Becky Witsman of the City’s Business Development Office reported to the monthly meeting of the Economic Development Authority (EDA) Tuesday that progress on filling two of the three slots in her office is very underway, even though the vacancies began appearing six months ago.
“Nationally, there are currently two jobs open for every person seeking one,” Shields told the News-Press, “So the problem is not ours alone, and we face a lot of competition from our regional neighbors.”
Some of the recent vacancies in the Little City are the result of quality personnel getting recruited away by jurisdictional neighbors and even regional agencies, and that has added pressure here to increase compensation levels to remain competitive.

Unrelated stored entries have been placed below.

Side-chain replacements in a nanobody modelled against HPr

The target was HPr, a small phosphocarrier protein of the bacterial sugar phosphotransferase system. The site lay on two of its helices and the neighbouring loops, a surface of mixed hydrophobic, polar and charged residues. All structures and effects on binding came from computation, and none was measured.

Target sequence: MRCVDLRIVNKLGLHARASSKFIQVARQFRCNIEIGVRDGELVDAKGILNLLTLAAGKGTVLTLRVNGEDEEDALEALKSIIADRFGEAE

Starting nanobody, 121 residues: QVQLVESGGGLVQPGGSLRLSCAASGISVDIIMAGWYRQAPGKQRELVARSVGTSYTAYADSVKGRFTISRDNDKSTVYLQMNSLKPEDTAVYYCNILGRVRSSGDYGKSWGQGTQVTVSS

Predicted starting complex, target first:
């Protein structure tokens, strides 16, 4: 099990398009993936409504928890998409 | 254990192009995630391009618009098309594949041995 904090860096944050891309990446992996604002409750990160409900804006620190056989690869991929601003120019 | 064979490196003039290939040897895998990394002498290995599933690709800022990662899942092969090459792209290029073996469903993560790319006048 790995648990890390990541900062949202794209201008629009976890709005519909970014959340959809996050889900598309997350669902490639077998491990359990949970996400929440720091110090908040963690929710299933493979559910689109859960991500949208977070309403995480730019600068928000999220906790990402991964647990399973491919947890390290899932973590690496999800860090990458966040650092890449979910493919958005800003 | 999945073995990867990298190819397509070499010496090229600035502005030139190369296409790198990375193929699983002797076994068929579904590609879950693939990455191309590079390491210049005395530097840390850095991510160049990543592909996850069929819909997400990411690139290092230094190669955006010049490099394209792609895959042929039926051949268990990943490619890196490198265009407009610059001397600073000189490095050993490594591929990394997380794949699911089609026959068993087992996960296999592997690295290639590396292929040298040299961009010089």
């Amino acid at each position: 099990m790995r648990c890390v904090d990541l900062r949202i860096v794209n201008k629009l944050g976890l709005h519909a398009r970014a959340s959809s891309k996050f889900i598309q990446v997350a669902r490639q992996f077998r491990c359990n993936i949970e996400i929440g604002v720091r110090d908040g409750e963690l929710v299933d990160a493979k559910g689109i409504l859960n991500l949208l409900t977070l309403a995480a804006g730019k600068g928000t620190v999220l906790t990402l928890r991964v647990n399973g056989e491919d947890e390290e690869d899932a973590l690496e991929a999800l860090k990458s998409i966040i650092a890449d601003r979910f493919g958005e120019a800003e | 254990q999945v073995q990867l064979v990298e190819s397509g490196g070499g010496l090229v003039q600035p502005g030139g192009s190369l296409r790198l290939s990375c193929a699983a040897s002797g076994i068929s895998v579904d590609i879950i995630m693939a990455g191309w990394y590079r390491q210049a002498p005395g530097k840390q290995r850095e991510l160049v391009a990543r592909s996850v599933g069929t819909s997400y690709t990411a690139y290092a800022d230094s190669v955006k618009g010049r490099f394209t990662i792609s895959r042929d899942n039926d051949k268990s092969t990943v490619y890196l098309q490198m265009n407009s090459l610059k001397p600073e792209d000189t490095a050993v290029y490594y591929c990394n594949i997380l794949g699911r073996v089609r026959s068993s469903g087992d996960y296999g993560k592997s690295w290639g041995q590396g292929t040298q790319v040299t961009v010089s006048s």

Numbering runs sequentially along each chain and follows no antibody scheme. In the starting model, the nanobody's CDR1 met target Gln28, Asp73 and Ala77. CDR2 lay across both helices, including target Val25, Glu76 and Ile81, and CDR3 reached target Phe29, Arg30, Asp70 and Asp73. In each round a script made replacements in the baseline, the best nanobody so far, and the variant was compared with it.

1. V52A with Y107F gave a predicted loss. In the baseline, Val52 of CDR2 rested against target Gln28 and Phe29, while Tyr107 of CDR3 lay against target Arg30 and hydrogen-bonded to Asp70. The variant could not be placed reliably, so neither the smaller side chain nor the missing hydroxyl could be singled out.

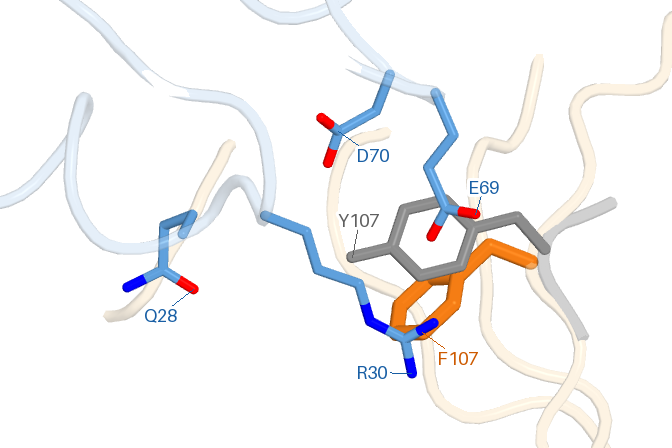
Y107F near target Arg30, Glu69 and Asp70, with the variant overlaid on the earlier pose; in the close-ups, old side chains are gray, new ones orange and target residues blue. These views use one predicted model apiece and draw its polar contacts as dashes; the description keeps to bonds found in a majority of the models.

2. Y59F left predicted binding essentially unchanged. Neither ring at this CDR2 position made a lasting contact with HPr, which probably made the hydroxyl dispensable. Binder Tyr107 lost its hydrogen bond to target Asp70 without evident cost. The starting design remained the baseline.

This is behind Shields’ decision to devote most of the higher than expected projected revenue yields from real estate development to more competitive employee salaries. Projected at four percent growth in December, the release of official annual assessments last month showed the real estate market growth in F.C. at 4.6 percent, due mostly to new commercial construction.
It has already been made public that Shields will recommend that salaries for City employees be jumped from 4 to 5 percent growth.
It is hoped this will allay the concerns being expressed from some that the City is not pressing ahead aggressively enough given the amount of development now underway from end to end of the City’s 2.2 square miles.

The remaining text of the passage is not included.